Physicians treating alcohol related injuries work to identify if the injury was the result of simply drinking too much, or if the injury is indicative of a more serious problem – such as an alcohol use disorder (AUD). Identifying if a patient has an AUD is crucial for physicians to intervene, and potentially guiding a patient towards treatment – reducing future trauma incidents.

AUDIT-ing Alcohol

New research suggests that a 10-point questionnaire is more effective in determining if a patient may have an AUD, compared to a blood alcohol content (BAC) test, ScienceDaily reports.
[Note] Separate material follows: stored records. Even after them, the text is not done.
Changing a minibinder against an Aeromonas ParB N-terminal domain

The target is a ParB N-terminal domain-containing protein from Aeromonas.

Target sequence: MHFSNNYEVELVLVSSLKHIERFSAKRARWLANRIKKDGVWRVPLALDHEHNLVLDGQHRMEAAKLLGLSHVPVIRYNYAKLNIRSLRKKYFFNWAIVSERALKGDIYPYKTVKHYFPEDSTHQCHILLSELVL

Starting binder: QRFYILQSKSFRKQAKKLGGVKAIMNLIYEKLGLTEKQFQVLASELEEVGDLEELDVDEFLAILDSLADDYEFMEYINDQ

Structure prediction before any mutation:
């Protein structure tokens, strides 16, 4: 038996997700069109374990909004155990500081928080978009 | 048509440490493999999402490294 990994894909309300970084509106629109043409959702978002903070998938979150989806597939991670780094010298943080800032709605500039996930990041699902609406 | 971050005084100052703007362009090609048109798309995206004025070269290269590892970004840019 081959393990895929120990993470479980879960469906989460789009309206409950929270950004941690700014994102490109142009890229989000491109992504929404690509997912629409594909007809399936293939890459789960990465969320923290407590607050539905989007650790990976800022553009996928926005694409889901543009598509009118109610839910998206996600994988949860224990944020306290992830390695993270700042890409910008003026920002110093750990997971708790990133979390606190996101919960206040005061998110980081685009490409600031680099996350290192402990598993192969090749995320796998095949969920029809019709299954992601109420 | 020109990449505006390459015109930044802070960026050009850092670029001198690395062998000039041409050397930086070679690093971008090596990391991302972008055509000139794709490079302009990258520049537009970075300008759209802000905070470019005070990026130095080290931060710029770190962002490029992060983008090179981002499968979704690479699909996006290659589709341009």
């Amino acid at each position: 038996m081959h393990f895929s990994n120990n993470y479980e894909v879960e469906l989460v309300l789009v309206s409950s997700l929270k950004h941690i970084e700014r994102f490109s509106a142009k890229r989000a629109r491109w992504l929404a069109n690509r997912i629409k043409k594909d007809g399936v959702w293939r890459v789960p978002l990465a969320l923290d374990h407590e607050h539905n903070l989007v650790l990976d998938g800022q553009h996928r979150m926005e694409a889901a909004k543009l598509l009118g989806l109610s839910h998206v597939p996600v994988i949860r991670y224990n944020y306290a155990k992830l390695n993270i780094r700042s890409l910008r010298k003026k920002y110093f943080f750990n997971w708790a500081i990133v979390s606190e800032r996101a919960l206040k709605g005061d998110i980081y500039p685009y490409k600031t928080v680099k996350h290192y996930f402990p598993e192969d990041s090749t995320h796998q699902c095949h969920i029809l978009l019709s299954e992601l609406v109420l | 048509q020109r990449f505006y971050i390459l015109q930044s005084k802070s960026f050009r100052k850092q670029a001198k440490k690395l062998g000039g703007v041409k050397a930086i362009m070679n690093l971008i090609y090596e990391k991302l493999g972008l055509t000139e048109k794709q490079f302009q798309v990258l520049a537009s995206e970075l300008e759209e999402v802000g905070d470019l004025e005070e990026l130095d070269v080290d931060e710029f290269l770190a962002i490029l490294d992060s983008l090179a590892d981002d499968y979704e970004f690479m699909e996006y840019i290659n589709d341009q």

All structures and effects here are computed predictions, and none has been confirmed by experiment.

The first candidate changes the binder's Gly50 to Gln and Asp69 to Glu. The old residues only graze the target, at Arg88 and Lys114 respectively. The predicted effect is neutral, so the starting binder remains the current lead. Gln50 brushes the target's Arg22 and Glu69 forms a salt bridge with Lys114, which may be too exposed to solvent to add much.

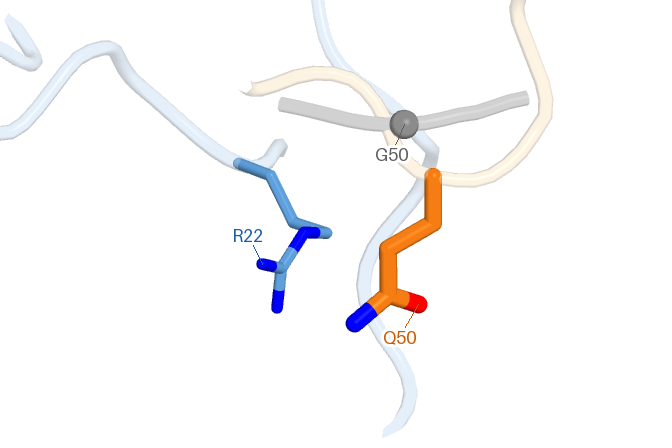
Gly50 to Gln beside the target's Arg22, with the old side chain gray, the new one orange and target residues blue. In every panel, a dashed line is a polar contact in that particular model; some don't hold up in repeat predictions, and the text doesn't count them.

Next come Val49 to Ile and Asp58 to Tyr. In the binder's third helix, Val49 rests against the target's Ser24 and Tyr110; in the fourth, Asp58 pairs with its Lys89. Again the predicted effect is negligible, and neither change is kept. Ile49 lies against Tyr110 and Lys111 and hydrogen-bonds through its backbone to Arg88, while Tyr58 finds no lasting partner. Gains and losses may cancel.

The questionnaire helps physicians identify who may be at risk of future drinking related injuries.

Designed by the World Health Organization and known as the Alcohol Use Disorders Identification Test (AUDIT), the questionnaire assesses:

  • Alcohol Consumption
  • Drinking Behaviors
  • Alcohol-Related Problems

“The potential cost savings from reducing trauma visits could amount to more than $1.8 billion a year, making screening and intervention for at-risk drinking one of the single most cost-effective preventative healthcare measures,” said Mark Mitchell, DO, president of the American College of Osteopathic Emergency Medicine.

The Research

The study, conducted by researchers at Loyola University Medical Center indicated that the AUDIT questionnaire was 20 percent more effective at identifying at-risk drinking behavior, compared to BAC tests.

“Given the interactions between alcohol and trauma, screening and intervention for at-risk drinking behavior are important components of injury prevention and public health. Previous studies have shown that brief interventions with these patients can lead to a 50 percent reduction in future trauma visits,” said Timothy Plackett, DO, the study’s lead researcher.

The findings were published in The Journal of the American Osteopathic Association.